Seventh grade, two important things happened to me. The first was that I sprouted from about five foot nothing up to about six feet tall. The other thing that happened was my voice dropped. It went from being like happy little kid voice to being somewhere between James Earl Jones and Barry White. [audience laughter] Now, when Barry White's voice comes out of a 14-year-old white boy's body, people tend to notice. [audience chuckles] And they tend to like it. 

 

I mean, I had a girlfriend in high school, who referred to me as having a pure sex voice. [audience chuckles] Later still, when I became a pastor and I would start preaching on Sunday mornings, “Yeah, baby. [audience laughter] Jesus going to love you just right.” [audience laughter] Unfortunately for me, towards the end of my seventh-grade year, I realized that at just over six feet tall and with Barry White's voice, that there was no group of women anywhere on the planet that would accept me as one of their own. I also realized that I had zero chance of ever walking into a ladies' room without being hit with purses and shrieks of terror.

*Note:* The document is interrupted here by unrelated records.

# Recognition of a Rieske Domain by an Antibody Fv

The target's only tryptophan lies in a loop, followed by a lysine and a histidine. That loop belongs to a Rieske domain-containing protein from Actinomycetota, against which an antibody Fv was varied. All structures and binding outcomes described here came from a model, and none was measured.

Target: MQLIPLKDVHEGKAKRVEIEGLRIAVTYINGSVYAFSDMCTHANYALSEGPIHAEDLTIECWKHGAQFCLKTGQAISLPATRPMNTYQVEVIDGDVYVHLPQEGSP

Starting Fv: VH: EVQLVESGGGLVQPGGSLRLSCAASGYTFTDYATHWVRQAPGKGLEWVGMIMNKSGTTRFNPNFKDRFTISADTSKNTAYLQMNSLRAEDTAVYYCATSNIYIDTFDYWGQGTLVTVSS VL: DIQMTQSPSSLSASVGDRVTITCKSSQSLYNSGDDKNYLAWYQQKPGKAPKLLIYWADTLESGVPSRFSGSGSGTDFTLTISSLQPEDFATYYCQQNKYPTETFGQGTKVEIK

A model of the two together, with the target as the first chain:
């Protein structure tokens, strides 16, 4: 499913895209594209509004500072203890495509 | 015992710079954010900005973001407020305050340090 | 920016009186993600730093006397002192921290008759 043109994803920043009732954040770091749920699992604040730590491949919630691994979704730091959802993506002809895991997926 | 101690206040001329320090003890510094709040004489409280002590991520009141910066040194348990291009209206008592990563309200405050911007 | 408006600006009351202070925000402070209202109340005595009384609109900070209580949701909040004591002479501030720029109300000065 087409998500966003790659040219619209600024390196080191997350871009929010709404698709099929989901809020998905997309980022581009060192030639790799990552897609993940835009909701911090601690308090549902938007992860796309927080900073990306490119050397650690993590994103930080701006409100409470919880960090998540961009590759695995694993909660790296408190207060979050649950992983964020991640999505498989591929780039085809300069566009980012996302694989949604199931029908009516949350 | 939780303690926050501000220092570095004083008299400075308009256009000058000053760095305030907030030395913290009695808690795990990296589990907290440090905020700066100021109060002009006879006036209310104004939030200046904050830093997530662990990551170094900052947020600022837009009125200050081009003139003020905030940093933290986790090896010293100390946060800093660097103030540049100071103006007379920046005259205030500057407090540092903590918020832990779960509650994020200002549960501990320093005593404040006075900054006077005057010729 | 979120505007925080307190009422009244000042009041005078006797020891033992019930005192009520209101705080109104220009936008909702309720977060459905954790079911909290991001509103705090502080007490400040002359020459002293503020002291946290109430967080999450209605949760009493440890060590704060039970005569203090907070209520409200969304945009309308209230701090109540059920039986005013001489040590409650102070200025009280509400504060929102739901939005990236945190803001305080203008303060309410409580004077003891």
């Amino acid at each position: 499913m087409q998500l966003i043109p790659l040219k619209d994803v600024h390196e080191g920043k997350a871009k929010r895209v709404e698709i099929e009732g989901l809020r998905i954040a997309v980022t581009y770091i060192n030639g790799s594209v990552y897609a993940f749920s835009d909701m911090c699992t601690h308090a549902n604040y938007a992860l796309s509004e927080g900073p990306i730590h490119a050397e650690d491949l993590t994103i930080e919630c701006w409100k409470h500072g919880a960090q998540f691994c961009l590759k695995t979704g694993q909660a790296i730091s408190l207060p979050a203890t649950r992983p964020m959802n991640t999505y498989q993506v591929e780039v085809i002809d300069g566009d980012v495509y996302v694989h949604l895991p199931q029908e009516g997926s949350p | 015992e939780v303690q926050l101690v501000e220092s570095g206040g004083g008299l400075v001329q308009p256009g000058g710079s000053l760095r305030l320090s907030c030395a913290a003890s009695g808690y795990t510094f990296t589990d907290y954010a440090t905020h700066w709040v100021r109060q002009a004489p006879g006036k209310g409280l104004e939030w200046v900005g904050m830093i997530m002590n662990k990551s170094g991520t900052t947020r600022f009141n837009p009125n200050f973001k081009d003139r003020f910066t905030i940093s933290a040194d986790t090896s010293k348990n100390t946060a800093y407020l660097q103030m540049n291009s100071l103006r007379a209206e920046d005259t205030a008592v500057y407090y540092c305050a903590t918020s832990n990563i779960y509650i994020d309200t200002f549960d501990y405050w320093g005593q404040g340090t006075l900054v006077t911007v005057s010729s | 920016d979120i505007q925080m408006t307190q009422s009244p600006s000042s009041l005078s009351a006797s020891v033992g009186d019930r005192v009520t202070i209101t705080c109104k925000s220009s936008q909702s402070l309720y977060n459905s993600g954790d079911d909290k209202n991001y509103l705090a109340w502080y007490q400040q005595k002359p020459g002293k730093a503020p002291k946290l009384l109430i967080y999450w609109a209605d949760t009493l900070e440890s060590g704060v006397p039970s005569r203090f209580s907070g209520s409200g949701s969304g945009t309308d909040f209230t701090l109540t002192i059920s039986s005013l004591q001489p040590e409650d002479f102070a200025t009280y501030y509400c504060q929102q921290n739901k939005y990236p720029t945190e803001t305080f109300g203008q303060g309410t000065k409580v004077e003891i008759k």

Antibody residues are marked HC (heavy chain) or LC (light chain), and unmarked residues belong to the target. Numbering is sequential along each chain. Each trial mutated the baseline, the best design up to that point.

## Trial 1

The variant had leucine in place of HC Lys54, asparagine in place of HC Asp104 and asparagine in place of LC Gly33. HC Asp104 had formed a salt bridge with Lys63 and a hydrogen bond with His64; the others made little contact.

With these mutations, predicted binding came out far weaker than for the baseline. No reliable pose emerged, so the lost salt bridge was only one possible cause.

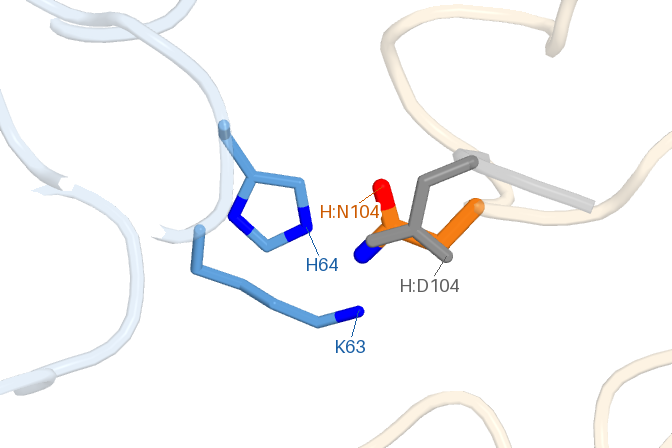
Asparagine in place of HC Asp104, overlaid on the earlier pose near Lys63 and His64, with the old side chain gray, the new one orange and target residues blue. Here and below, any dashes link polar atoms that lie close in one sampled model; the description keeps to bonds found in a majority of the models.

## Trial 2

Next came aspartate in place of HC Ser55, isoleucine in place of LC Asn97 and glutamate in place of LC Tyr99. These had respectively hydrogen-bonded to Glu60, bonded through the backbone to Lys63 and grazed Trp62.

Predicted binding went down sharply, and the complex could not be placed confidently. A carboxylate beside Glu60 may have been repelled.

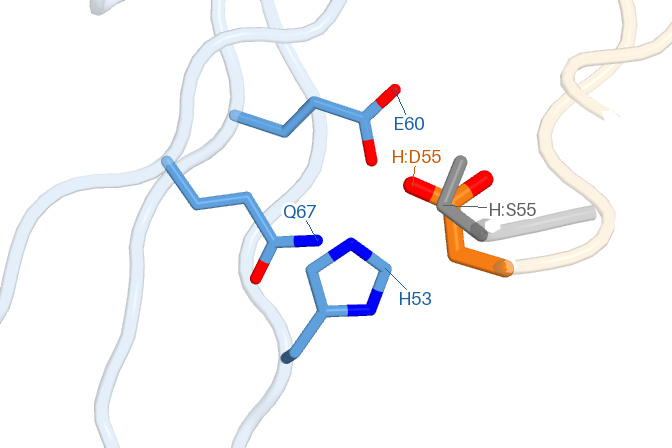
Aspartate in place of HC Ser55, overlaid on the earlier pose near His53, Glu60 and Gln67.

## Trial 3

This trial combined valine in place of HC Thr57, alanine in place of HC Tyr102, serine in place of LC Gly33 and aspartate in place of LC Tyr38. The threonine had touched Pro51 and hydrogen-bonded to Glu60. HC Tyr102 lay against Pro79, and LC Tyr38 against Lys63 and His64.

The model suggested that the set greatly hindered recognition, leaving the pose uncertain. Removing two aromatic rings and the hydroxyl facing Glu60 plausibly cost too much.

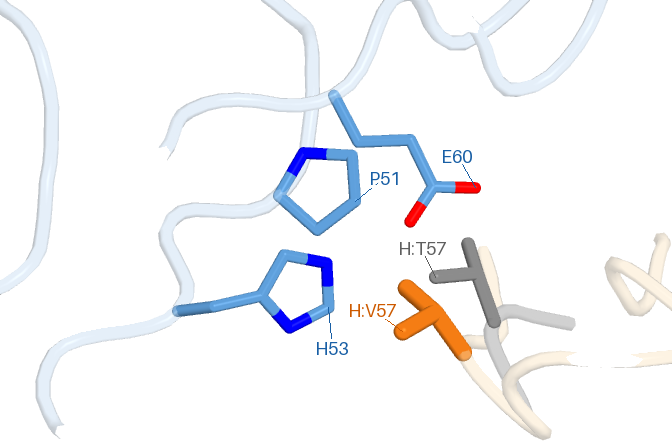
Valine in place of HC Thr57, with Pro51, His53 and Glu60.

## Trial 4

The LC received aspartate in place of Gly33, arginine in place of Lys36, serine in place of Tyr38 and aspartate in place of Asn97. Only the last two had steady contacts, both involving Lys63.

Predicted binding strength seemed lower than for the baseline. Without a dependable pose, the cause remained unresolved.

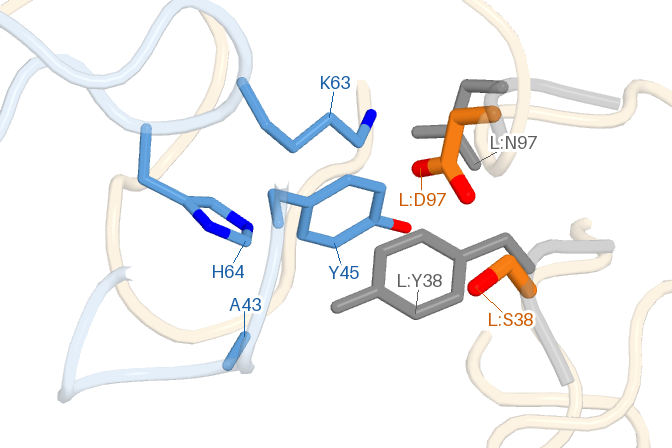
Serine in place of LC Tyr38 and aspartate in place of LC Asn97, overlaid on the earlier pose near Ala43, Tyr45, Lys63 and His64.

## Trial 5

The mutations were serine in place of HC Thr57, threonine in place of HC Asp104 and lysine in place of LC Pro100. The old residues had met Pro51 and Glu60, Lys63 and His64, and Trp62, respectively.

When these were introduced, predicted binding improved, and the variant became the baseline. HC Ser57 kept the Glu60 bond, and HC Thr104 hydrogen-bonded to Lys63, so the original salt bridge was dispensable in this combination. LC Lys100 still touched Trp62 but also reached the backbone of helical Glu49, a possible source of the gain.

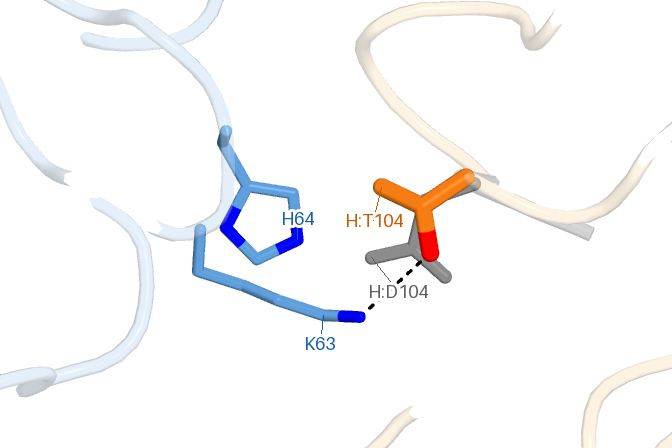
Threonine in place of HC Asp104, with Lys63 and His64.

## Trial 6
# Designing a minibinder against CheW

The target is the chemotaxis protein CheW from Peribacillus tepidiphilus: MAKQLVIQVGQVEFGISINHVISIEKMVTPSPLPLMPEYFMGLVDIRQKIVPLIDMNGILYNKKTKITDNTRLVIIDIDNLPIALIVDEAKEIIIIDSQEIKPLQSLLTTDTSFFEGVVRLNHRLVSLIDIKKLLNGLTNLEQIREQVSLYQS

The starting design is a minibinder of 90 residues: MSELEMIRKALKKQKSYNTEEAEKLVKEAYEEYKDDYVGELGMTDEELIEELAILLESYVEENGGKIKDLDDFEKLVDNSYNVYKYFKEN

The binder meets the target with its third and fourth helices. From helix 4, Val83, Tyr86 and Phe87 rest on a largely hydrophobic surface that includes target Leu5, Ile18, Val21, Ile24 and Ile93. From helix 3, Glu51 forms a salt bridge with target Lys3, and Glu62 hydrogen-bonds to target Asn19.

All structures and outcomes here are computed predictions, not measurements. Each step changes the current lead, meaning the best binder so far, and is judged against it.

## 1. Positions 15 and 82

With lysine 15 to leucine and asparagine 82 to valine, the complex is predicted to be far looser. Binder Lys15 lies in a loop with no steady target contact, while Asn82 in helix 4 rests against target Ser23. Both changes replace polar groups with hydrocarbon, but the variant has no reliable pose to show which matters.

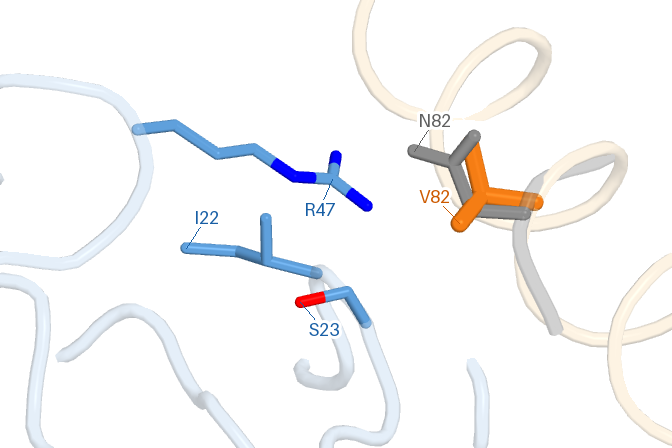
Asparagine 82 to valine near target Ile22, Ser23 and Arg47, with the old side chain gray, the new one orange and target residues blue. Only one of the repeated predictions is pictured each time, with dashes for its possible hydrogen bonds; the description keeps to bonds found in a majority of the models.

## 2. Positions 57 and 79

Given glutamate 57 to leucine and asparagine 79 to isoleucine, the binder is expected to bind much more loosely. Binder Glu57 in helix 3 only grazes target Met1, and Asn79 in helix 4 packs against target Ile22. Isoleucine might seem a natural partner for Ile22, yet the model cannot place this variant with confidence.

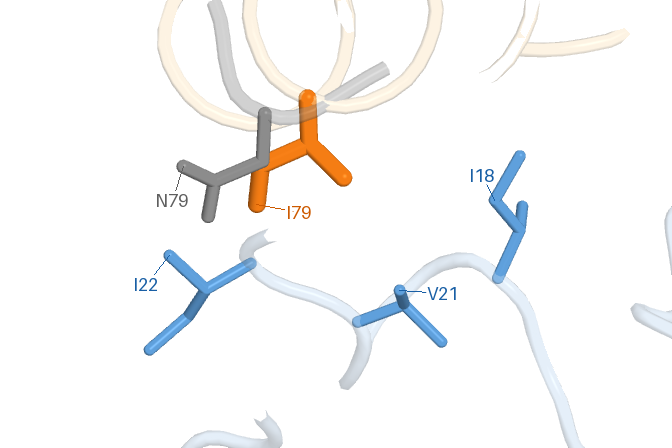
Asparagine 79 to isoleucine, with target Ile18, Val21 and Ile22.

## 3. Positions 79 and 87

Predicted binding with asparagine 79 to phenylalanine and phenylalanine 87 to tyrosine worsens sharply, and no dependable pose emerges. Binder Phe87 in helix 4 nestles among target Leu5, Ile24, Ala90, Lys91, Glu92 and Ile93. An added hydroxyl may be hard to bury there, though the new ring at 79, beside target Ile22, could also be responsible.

As soon as I had that realization, I no longer had hope, which brings me to act 3.

 

When the curtain goes up on act 3, it finds me sitting alone in my bedroom after school. I am surrounded by the contents of my stash, and I have an X-ACTO knife in one hand, and an upturned wrist, and I am crying. I am crying big embarrassing sobs, just tears running down my cheeks, because I don't want to die. And that realization in that moment is perfect. Like, that is exactly what you want in that moment. I don't want to die, but at the same time, I did not know how to go on living. I knew that something had to change and I didn't know what it could be, I didn't know how to make that change. 

 

And I ended up in the next 20 minutes making a bargain with myself. And the bargain was this that only part of me was going to die that night. Only the best part of me. Only the part of me that people liked, only the part of me that contained joy, only the part of me that was feminine. She got bound up, and buried alive deep in the back of my mind where even the most dedicated therapist would never, ever find her. I wiped away the tears and I bucked up and I endured for almost 20 more years until one day when I realized that I could no longer keep up my side of the bargain that I had made with myself that day, and that I no longer had to. Be well, Milwaukee.